The Java Bean next to the market was open, praises be. Armed with coffee, I wandered the aisles, soaking up the general party atmosphere and buying both necessities and...not: donuts and good cheddar and chocolate-chip-cookie ingredients, because what else are you going to do on a snow day, besides drink cocoa and eat crap? Besides, I'd get my workout lugging it all back home through the drifts. The man behind me in line was buying a 12-pack of pilsner and four rolls of giftwrap. "You can see how the rest of my afternoon is going to go!" he said jovially. "Gradually, the packages will get messier, and messier..."

And so I crumped back home, shifting the heavy bag from hand to hand, waving at the poor bastards in the UPS truck who so kindly let me cross in front of them--I hope you don't wrap yourselves around a telephone pole today, fellas.
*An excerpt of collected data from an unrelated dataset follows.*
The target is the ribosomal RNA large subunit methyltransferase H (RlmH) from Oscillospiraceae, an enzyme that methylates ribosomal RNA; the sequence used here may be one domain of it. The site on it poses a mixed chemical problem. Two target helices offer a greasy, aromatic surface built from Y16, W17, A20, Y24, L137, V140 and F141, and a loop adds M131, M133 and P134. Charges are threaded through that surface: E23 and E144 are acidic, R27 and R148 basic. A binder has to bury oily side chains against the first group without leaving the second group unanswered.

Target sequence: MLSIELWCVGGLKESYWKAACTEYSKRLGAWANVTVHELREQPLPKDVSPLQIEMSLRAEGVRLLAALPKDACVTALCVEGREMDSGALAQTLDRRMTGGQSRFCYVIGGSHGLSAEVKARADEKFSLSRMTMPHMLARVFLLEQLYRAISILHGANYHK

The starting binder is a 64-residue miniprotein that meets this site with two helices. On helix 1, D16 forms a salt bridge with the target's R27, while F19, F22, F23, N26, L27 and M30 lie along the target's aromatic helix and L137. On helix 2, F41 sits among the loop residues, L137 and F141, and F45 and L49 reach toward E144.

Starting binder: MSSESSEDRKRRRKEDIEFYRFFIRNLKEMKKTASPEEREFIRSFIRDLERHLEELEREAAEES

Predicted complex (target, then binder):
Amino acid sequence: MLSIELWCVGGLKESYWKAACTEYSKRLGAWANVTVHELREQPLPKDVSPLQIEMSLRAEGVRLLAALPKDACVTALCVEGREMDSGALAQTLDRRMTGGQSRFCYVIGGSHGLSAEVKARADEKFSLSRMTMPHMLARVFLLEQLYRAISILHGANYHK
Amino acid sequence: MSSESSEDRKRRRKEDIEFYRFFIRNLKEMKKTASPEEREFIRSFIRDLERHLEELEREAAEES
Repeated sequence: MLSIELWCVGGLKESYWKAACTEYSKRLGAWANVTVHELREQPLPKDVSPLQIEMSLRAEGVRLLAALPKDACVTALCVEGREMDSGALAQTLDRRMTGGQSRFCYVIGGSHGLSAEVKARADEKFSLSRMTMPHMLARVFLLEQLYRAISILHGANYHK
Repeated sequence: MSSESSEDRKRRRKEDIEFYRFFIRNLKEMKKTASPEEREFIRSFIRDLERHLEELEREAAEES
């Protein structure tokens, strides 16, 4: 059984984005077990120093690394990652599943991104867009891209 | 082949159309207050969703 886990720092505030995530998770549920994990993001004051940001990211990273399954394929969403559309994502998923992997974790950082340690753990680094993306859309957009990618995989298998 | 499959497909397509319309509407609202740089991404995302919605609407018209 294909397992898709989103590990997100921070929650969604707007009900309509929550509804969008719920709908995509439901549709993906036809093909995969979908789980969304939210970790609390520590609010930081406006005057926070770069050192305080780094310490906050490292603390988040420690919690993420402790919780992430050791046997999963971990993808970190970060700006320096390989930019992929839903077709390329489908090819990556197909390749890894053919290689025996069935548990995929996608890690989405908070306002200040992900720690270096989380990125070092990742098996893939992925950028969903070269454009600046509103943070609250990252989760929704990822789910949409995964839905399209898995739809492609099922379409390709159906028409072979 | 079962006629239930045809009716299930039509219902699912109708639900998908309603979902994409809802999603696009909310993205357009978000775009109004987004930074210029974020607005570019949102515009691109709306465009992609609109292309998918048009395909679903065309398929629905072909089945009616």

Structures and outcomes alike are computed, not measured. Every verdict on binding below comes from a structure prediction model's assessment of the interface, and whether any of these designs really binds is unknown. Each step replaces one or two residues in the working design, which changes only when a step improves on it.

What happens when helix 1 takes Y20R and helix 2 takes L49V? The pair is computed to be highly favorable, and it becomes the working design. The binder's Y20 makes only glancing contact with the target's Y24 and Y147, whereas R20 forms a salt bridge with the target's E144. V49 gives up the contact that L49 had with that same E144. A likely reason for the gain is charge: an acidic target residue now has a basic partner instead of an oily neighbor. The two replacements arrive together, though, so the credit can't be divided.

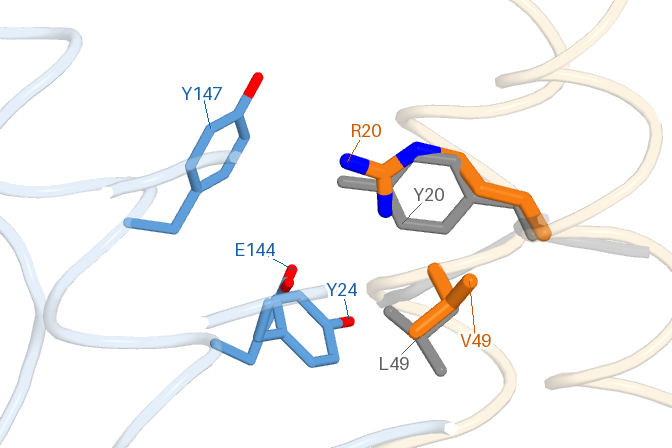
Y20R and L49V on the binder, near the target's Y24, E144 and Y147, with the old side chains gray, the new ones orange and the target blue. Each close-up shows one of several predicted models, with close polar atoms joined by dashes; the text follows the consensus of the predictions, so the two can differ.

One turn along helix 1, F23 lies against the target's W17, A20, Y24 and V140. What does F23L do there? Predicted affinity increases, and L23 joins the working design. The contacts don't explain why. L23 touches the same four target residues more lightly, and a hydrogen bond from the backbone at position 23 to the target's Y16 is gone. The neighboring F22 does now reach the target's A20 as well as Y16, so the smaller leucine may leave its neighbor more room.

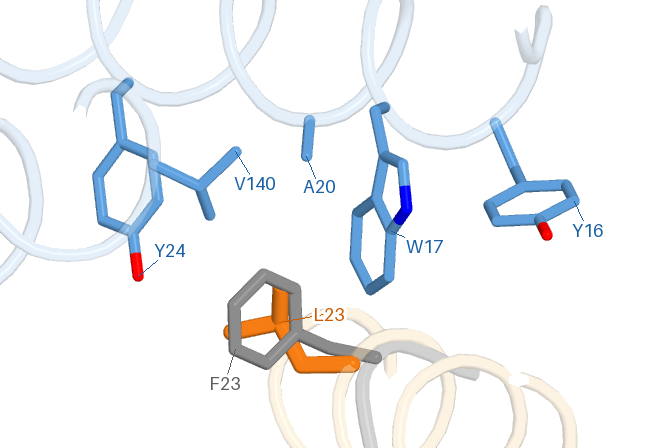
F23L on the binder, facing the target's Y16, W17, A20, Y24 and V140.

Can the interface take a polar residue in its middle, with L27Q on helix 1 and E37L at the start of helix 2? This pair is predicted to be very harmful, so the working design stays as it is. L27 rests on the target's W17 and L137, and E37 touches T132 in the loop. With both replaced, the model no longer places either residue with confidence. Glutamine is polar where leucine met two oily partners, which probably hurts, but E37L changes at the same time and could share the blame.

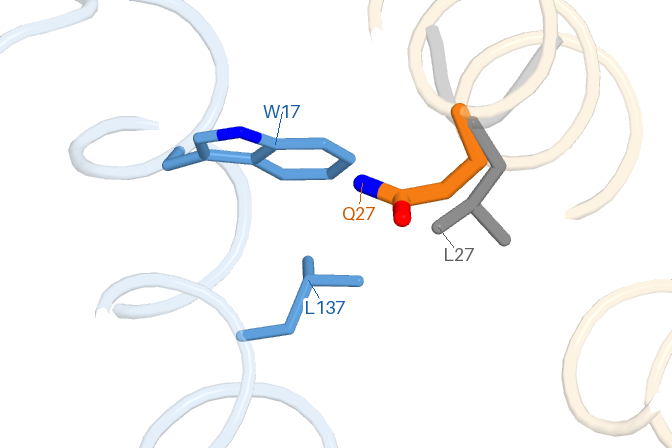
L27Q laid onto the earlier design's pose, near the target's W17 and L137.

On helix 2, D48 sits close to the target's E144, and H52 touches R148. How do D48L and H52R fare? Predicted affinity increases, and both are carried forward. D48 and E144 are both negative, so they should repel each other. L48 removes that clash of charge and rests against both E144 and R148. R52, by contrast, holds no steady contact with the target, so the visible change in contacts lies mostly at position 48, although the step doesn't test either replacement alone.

I felt rosy and virtuous and slightly mummified, sweating in my wool cocoon. It was a relief to swap my snowy clothes for sweats and slippers at home. It is still snowing; I am on Christmas vacation as of next Monday but probably, really, tomorrow, and technically today, too. Giddy-up, let's go. <makes whip-cracking sound>

4 comments:

chicklegirl said...

I got a good chuckle out of this post; just yesterday Jim and I were reminiscing about the bread-bags-rubber-banded-over-the-shoes thing, which both of our parents used to do, since it was too spendy trying to keep All. Those. Kids. in winter boots (his family had six kid, mine had five). The lucky ones got the bread bags; the unlucky were forced to wear gender-inappropriate hand-me-down moon boots of hot pink or camo (before camo was cool).

Kim said...

Ah, the gender-inappropriate hand-me-down! The friends we have Christmas dinner with had four kids, three boys--the youngest of whom is now mid 20s but still remembers inheriting my sister's dainty powder-blue ski jacket in about 1986. "It's BLUE! Blue is for boys!" both his mother and mine told him...but he knew. :)

Anonymous said...

We went out shopping yesterday -- the Sat before Xmas, what were we thinking? -- but didn't make it as far as the mall, due to the several hundred cars in line ahead of us. We parked the chariot at the south end of Southcenter Parkway and checked our list twice at (e.g.) Marshall's. Then we trudged through thickening snow to Half-Price Books, where an ominous portend greeted us: "Closing at 5 due to weather." That gave us 20 minutes. But by the time we finished that and a leisurely trip to Best Buy ("The Guy Store," Sarah called it), and some Starbucks downtime, everyone else seemed to have gone home: traffic was almost gone. Huh, where'd everyone go?

However, our next stop was the airport, where we waited for one of the many incoming relatives. Plane late; luggage slow, so we spent about 2-1/2 hours there. (Sister-in-law said they were Alaska's last plane to Seattle from the Bay Area yesterday.) By the time we left, even the freeways were an inch thick with snow. Much to my amazement, and traveling about 20 mph the whole way, we crunched our way up 405 and (astonishingly) the hill by Valley Medical, passing some who weren't making it, following fainter and fainter tire tracks until we were blazing a path through the new snow in our own (quite car-free) neighborhood.

You know who loves this weather? Doggies.

Anonymous said...

I really, really need YouTube footage of the cold-weather news-anchor breakdown.